Stored data.
%%
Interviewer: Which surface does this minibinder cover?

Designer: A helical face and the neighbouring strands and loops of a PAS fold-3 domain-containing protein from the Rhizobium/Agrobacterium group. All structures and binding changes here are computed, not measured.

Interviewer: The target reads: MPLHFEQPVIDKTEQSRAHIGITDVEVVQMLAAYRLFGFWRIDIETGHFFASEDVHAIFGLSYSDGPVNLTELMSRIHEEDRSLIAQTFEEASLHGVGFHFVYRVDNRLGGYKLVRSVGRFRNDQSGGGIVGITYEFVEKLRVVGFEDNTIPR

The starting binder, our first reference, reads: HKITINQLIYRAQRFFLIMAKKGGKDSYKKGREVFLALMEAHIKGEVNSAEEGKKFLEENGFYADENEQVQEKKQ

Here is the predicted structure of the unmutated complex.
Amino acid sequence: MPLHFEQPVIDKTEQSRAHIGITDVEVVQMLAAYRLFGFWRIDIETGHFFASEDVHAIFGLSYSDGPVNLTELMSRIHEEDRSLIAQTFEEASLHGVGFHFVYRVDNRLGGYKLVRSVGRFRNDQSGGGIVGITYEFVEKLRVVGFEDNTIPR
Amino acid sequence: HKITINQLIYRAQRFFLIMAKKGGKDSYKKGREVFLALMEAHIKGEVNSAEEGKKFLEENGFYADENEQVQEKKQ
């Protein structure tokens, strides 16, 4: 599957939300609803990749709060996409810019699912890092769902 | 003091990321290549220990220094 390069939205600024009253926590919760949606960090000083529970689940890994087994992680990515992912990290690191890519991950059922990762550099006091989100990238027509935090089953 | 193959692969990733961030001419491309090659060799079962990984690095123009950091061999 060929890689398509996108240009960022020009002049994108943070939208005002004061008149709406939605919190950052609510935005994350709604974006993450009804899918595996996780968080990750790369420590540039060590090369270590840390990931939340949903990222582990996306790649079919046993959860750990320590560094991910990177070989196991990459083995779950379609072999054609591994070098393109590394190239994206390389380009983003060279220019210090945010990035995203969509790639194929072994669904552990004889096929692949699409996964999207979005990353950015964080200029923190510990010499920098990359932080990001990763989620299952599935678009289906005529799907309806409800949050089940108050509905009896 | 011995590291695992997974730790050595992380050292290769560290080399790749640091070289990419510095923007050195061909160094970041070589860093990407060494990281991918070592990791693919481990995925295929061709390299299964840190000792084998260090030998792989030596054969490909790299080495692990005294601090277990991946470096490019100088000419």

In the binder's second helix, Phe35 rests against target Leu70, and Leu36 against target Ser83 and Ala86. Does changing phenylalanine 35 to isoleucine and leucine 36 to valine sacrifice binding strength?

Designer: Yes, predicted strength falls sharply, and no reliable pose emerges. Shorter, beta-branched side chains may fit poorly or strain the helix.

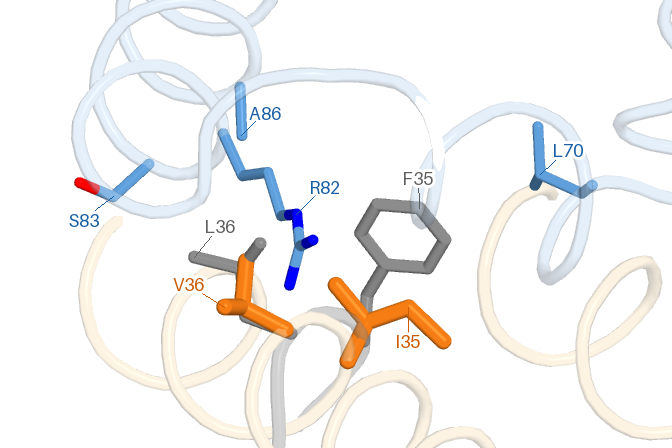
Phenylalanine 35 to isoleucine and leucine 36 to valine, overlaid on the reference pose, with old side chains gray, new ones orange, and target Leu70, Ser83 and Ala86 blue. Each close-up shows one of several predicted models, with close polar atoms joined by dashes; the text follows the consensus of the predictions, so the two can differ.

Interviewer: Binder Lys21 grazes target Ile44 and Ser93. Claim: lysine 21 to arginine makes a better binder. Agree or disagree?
%%
EXERCISE AIM. Among the entries, find every line holding "HKITINQLIYRAQRFFLIMAKKGGKDSYKKGREVFLALMEAHIKGEVNSAEEGKKFLEENGFYADENEQVQEKKQ" and return it.

OUTPUT OF THE TASK.
The starting binder, our first reference, reads: HKITINQLIYRAQRFFLIMAKKGGKDSYKKGREVFLALMEAHIKGEVNSAEEGKKFLEENGFYADENEQVQEKKQ
Amino acid sequence: HKITINQLIYRAQRFFLIMAKKGGKDSYKKGREVFLALMEAHIKGEVNSAEEGKKFLEENGFYADENEQVQEKKQ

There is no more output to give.